展示物は1950〜2000年代の機器が中心で、格子状の棚にメーカー別に並び、映画やドラマで登場した資料と共に紹介される。触ってよし、撮影もOKというスタイルは珍しいが、その写真や動画がネットで拡散され「分散記録」として残ることも狙いのひとつだ。「メディアは記録じゃなくて体験なんです。再生されてこそ意味がある」と川井さんは語る。外国人観光客が来館者の6〜7割を占めるのも特徴だ。マンガやアニメが日本文化の人気コンテンツとして外国人観光客を集めているが、「そのルーツとして日本の失われゆくメディアに関心を向ける外国人来館者が増えている」というのが川井さんの実感だ。
▼関連情報
絶滅メディア博物館(外部リンク)
高円寺三角地帯も絶滅メディア博物館も、川井さんの強い興味と好奇心から生まれた場だ。これらの改善のために川井さんは「最適化」という言葉をよく使うが、そのやり方は独特だ。「店内のお客さんの反応を常に観察して、少しだけ棚の配置を変えたり声の掛け方を変えるんです。それだけで滞在時間が延びたり口コミが広がる。小さな工夫が連鎖して場所のあり方が変わる様子がまるでバタフライエフェクトみたいで楽しいんです」と語る。

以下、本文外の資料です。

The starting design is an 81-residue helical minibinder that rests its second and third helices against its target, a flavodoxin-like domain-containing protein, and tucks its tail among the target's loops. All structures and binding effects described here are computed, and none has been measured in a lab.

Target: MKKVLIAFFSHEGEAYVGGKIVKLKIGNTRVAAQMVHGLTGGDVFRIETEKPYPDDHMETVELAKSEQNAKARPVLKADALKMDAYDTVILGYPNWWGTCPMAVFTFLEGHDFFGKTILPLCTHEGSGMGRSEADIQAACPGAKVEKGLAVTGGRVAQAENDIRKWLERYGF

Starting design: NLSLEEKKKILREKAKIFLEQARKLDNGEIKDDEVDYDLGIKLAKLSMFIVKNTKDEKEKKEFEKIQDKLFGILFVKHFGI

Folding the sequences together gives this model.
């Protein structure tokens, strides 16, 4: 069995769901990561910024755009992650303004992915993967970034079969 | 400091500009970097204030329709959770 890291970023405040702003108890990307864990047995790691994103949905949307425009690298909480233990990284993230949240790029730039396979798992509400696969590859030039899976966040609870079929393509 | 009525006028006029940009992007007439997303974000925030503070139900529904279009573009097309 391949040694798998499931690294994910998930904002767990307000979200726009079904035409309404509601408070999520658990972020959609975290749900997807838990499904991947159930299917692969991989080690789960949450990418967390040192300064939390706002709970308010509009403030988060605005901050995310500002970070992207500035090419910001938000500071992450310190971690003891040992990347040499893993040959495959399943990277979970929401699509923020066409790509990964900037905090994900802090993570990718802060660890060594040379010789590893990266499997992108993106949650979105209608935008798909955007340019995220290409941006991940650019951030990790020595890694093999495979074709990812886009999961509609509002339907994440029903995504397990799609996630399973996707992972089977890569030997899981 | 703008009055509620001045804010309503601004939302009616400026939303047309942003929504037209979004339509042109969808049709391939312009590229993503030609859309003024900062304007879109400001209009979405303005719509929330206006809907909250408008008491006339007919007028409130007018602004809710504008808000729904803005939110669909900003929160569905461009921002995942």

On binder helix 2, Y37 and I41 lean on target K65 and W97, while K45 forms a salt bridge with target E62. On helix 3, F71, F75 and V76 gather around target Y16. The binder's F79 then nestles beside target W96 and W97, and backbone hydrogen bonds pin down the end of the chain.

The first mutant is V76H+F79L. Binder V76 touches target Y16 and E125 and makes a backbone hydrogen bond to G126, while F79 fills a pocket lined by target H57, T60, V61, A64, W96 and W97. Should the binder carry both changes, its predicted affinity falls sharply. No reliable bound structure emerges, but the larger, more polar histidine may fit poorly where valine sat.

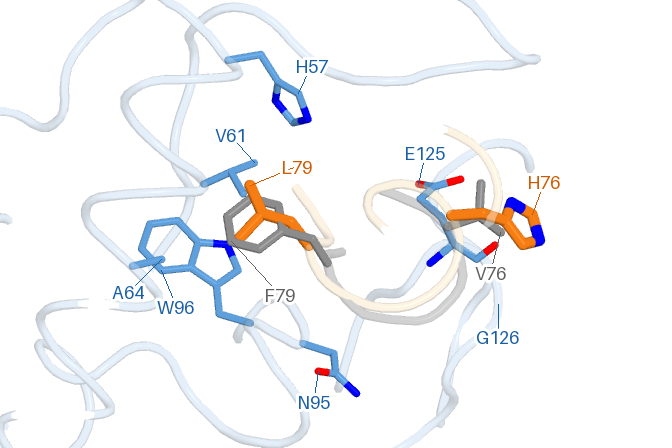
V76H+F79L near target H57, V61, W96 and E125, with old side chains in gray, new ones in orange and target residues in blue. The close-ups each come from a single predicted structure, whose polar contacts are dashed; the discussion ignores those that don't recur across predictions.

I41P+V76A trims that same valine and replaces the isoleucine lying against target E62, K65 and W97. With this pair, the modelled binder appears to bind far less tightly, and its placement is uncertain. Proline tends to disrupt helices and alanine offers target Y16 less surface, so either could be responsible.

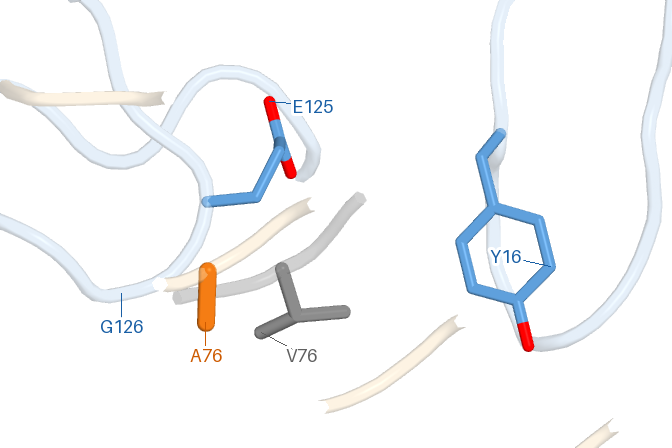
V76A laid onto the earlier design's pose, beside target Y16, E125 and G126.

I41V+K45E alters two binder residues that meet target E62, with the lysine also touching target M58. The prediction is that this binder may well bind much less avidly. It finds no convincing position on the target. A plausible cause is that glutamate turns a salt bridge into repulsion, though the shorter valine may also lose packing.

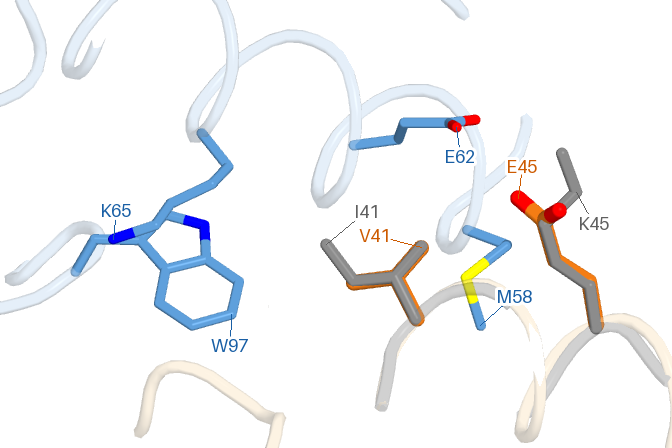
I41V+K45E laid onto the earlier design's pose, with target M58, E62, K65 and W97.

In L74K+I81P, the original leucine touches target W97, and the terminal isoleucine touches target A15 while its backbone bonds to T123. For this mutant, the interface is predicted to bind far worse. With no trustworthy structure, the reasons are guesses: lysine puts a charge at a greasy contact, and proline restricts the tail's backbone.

封切り酒場には「映画監督作品年表」や「映画鑑賞日記」をきっかけに、初対面の客どうしが語り始める光景がある。映画は世相を映し、個人の記憶も呼び起こす。「高円寺三角地帯や絶滅メディア博物館って、売上より“記憶に残る空間”を維持することが大事なんです」という川井さんが運営する文化拠点は、映画やメディアを通じて、人が過去の自分と出会い直し、新たな記憶を共有する場になっている。気軽にドアを開けてみてほしい。
封切り酒場も絶滅メディア博物館も、川井さんの人柄がそのまま空間に現れていた。知識を語るのではなく、「体験としてどう再生できるか」を大切にし、来る人の記憶が自然と動き出す環境を整えている。「場の最適化」のやり方から川井さんのクリエイティブのスタイルを感じた。
川井さんを今夢中にさせているお宝が、封切り酒場の片隅に置かれたAgfaの映写機だ。横浜のリサイクルショップで見つけた古びた映写機には、1932年1月1日イギリス・サウサンプトン港からニューヨークへ向かう大西洋航路行の客船ベレンガリア号の荷札が付いていた。持ち主は日本人K.SHIMANAと記されている。「この持ち主と映写機の謎を調べているとワクワクするんです」と語る川井さんの表情は、少年時代に「映画という窓」から世界を見ていた少年時代の姿そのものだった。